The normal route to the city, via the Belt Parkway that ran to Kennedy Airport and around the southern bulb of Brooklyn, competed with the sometimes better-paced alternate course via the Long Island Expressway, which went up to Queens and then west to the FDR Drive for the leg south to the tip of the island. Frederick thought either way was horrendous during rush hour. On this particular morning, he checked the GPS and determined that traffic was lighter going via the Belt. The first part of the route, though, was the same. The Rolls would leave the Beech home, travel north through Woodsburgh, and get on Rockaway Boulevard.
Contrary to his driver’s feelings about the commute, Beech didn’t mind the ride and used the time in the Rolls to catch up on work, read the Wall Street Journal and New York Times, or make phone calls. It was his “alone time,” and he relished it.
He was well aware that this was the morning of Blake Dullea’s deposition. Beech had never liked Dullea or his shadow, Karl Maher. There was something way too smug and self-promoting about those two, and he should never have allowed them to be in charge of the AML unit in Kentucky that was causing all the trouble. It would be interesting to see what the lawyers from Florida came up with, and how Dullea would answer what would certainly be intense questioning.
The Rolls soon entered the stretch of Rockaway Boulevard that was four lanes with a concrete median down the middle. Trees and brush surrounded both sides of the road, giving the false impression that the city had disappeared and the boulevard was in the country. Traffic was uncharacteristically light. Frederick, a man of few words, concentrated on his driving; but he did announce to Beech that they would probably reach the office fifteen minutes earlier than usual.

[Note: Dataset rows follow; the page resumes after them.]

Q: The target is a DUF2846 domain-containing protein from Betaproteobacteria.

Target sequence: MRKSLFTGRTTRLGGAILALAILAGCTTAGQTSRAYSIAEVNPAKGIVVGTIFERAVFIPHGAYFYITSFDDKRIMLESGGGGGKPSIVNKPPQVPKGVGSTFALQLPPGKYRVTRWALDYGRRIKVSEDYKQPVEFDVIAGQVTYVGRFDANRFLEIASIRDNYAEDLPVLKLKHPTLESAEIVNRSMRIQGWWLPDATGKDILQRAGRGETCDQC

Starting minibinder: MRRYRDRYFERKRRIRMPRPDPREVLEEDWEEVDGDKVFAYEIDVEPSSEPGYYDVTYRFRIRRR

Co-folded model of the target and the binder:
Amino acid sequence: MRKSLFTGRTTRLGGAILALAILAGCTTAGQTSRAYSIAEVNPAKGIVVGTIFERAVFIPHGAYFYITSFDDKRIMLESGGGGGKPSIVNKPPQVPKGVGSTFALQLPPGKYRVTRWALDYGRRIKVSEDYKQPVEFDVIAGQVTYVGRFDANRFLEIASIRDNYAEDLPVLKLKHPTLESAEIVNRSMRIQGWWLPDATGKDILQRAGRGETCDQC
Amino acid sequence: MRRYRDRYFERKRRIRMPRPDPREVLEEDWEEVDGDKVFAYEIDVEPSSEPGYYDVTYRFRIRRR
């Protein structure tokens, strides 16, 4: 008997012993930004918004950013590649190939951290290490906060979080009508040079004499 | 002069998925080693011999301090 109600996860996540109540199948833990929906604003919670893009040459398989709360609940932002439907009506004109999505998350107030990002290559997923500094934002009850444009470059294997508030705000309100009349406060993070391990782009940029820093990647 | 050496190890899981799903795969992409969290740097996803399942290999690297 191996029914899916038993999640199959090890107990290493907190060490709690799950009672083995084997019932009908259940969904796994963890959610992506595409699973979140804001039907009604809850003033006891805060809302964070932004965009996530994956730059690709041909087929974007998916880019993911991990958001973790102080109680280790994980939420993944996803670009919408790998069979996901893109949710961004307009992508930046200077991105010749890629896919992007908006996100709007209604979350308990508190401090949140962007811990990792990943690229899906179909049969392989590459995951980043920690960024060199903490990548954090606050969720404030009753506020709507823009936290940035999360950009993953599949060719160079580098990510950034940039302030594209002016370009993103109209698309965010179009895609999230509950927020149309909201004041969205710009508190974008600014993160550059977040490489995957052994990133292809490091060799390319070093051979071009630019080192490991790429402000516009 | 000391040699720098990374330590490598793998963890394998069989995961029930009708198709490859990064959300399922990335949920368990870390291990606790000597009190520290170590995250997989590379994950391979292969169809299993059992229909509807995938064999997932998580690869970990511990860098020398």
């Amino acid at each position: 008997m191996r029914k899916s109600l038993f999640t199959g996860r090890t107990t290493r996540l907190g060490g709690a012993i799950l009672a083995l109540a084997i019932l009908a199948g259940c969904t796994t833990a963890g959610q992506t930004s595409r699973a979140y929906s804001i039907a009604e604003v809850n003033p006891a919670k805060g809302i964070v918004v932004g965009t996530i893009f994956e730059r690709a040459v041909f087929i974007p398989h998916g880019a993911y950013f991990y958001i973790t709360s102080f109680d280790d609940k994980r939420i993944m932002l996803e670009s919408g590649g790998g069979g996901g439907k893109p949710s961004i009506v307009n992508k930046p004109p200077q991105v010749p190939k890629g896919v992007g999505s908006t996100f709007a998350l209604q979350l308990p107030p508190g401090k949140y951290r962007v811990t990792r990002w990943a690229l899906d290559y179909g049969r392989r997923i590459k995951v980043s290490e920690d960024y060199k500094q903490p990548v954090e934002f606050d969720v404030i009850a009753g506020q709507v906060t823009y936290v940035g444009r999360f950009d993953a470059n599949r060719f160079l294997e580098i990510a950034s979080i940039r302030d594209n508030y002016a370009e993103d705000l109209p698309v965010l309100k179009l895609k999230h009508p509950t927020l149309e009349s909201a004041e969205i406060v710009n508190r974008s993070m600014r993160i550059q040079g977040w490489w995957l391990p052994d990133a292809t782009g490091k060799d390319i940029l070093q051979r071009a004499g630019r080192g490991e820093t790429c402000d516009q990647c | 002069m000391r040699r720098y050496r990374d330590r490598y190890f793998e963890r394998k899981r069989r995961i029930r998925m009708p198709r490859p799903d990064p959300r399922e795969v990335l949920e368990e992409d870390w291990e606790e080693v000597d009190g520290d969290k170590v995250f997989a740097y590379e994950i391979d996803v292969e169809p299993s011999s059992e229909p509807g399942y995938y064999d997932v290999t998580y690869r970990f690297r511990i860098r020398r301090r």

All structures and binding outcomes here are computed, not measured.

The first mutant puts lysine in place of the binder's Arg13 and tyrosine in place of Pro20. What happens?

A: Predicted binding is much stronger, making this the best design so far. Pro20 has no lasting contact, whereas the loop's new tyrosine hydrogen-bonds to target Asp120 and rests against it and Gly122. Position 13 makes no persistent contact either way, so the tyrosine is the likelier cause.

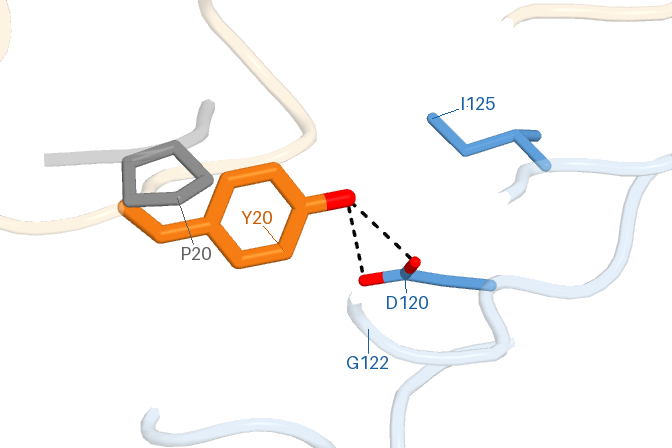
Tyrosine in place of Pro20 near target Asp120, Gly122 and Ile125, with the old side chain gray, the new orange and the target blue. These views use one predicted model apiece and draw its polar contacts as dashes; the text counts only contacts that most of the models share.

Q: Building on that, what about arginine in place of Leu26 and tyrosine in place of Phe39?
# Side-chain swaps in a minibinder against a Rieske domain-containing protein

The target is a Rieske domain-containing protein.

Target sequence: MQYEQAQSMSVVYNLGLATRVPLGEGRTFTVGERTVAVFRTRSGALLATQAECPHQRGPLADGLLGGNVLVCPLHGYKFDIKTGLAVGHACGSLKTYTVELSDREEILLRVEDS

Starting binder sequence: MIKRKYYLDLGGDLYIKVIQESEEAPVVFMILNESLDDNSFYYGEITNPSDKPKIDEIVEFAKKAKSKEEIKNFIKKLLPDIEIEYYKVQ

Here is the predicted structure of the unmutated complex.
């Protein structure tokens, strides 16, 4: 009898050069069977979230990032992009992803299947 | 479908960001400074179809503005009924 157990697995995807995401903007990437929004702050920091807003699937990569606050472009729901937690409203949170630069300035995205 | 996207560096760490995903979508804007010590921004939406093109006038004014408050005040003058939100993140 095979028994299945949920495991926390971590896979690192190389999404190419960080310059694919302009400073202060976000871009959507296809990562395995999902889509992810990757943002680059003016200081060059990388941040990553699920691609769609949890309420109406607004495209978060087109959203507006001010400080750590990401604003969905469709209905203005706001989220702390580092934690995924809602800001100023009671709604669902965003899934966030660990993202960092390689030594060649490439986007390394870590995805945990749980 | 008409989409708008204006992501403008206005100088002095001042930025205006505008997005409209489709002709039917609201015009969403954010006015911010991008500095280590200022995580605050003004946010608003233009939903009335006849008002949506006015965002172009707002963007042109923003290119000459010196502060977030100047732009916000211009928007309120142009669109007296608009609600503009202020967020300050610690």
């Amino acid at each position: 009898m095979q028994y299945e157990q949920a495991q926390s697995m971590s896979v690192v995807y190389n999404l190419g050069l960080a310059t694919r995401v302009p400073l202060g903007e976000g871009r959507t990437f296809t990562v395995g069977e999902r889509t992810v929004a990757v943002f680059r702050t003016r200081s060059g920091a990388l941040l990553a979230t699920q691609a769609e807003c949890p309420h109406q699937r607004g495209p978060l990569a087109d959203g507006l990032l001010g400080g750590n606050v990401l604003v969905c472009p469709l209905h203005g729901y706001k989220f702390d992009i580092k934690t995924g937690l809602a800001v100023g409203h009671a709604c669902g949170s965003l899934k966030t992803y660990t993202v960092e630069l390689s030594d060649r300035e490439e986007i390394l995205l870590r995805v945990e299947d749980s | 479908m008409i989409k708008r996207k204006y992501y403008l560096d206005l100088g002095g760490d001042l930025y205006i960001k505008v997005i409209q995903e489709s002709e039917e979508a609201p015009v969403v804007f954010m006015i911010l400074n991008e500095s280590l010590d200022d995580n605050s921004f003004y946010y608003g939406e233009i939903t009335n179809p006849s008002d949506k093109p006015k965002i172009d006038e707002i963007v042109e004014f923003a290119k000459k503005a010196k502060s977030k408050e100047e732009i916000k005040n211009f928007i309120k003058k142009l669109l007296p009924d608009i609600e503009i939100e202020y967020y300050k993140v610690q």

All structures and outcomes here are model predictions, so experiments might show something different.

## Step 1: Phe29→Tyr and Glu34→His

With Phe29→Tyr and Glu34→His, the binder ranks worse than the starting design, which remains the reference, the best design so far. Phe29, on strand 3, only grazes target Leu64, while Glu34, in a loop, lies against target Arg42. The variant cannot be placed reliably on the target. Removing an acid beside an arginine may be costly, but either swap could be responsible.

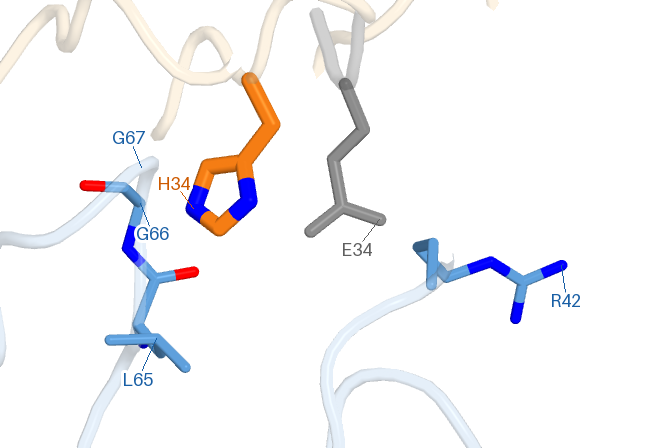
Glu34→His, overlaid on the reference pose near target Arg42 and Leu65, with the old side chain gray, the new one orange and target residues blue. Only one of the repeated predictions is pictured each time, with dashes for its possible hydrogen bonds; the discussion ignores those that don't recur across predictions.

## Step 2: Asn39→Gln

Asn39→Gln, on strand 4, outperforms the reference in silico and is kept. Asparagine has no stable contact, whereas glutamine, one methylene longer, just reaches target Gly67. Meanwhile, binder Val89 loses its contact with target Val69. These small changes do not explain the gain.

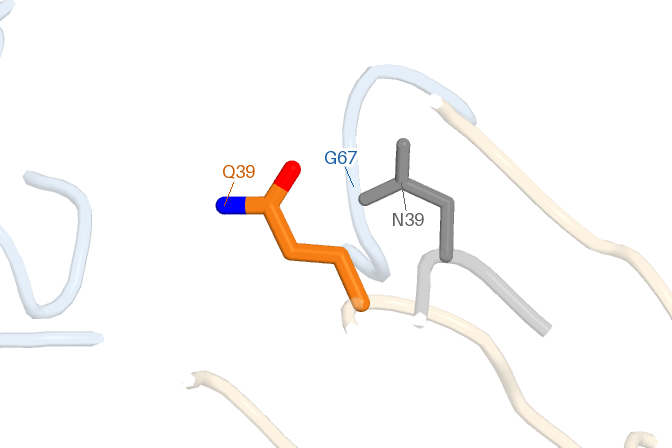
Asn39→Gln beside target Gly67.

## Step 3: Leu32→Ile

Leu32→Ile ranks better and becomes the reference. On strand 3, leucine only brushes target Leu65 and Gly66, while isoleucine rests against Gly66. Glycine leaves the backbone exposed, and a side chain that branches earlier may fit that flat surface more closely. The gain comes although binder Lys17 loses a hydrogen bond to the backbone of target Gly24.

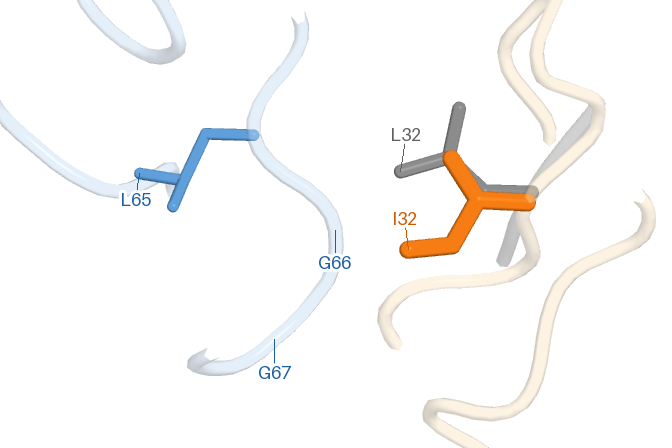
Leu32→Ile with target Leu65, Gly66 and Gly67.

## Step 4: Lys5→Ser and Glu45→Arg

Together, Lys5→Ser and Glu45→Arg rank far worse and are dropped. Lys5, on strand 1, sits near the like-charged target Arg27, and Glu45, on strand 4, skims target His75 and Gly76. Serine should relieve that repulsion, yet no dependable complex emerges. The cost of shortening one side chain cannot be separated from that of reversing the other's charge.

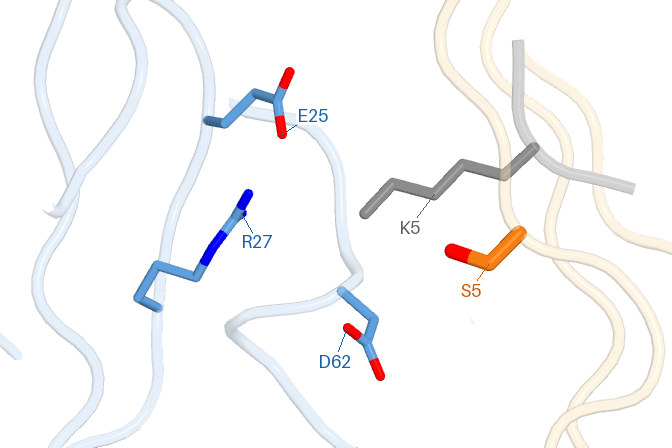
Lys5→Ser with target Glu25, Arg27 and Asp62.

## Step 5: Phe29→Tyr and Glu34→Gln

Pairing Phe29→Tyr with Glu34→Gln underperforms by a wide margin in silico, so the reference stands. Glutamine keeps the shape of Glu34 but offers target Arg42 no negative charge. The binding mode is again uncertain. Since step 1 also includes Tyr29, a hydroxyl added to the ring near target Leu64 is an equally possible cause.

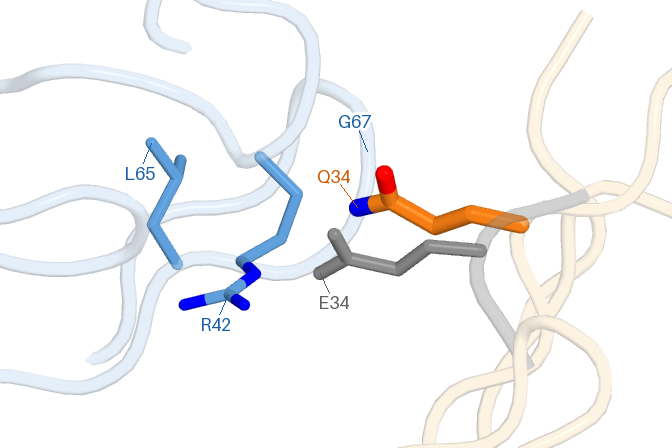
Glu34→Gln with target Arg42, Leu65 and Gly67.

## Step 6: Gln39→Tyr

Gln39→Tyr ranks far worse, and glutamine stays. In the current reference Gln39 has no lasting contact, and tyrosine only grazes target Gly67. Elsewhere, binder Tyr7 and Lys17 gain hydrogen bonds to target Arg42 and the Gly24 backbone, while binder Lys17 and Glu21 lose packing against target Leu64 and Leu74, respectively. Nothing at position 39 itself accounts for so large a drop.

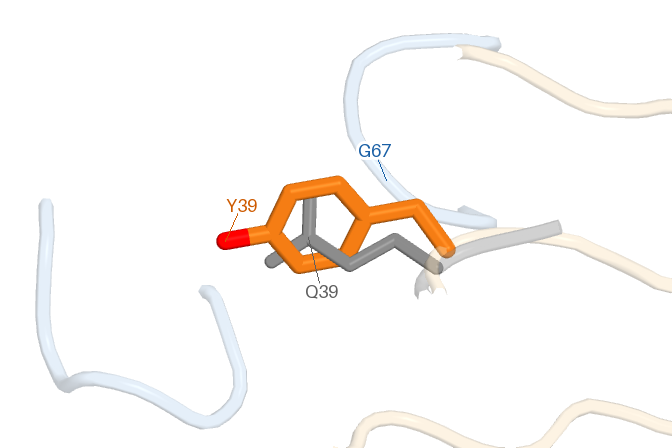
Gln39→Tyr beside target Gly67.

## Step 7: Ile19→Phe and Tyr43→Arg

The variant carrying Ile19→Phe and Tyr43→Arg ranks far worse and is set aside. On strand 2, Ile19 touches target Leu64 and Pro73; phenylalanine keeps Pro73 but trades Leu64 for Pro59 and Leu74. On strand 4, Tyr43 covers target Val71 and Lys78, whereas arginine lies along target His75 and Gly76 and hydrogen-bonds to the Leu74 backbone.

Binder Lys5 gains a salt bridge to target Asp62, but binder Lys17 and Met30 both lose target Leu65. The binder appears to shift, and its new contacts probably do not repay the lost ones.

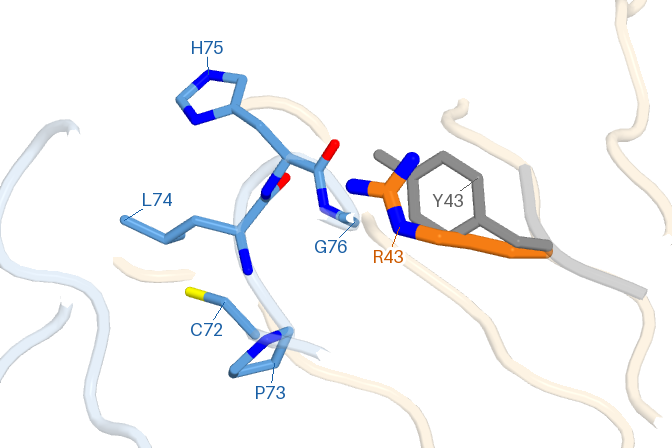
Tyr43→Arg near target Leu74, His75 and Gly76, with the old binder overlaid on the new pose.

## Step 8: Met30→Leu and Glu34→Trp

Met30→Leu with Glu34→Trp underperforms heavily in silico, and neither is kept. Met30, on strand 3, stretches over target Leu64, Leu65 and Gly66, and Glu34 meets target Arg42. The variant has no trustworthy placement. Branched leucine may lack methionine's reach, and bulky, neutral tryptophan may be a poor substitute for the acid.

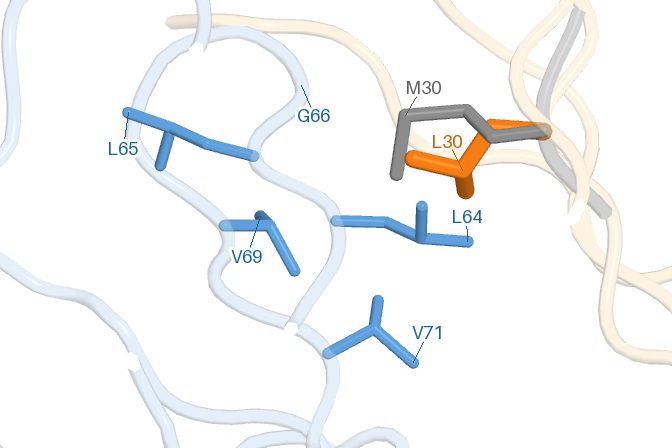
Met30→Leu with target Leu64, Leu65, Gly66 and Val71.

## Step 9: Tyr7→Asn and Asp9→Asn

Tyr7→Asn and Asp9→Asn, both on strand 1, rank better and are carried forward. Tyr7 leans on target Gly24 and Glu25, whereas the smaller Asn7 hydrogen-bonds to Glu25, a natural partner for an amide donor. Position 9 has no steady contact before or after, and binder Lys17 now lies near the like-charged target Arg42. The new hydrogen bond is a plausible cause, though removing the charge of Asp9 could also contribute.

As soon as Frederick had spoken those words, however, the Rolls Royce was slammed by a force so powerful that the automobile shattered into three sections and catapulted over the concrete median and into the oncoming lane. The massive twelve-cylinder engine block from the Rolls was turned into a seven-hundred-pound missile, slicing through the concrete barrier and sending engine parts and rock through windows and doors of the oncoming vehicles on the other side. Flame and debris showered the boulevard as black smoke rapidly swelled to the size of a building. Other vehicles on the road in front and behind the Rolls were also hit, and some were thrown a distance of thirty yards. Horns blared and people screamed and cried in anguish. Death and destruction had stomped on this little piece of civilization in an instant.
The first emergency crews that arrived on the scene were instantly overwhelmed by a tableau of carnage. It was as if a forty-yard flaming tornado had briefly touched down and gouged a scar across the roadway. The cries of the dying and maimed flittered through the smoke. As the seconds passed, the distant sounds of sirens floated above the scene, but to those there and still able to hear, the wails did not approach quickly enough.
After hours of cleanup, evacuation, and halted traffic both ways, it became clear that the bomb had instantly killed Frederick, whose identity was confirmed by the three remaining teeth that had managed to stay in the clump of flesh that had once been his head. Nigel Beech was found alive in the back third of the Rolls wreckage, gravely wounded. There were sixteen other fatalities that day, including four children.
The second roadside bomb had hit a bullseye.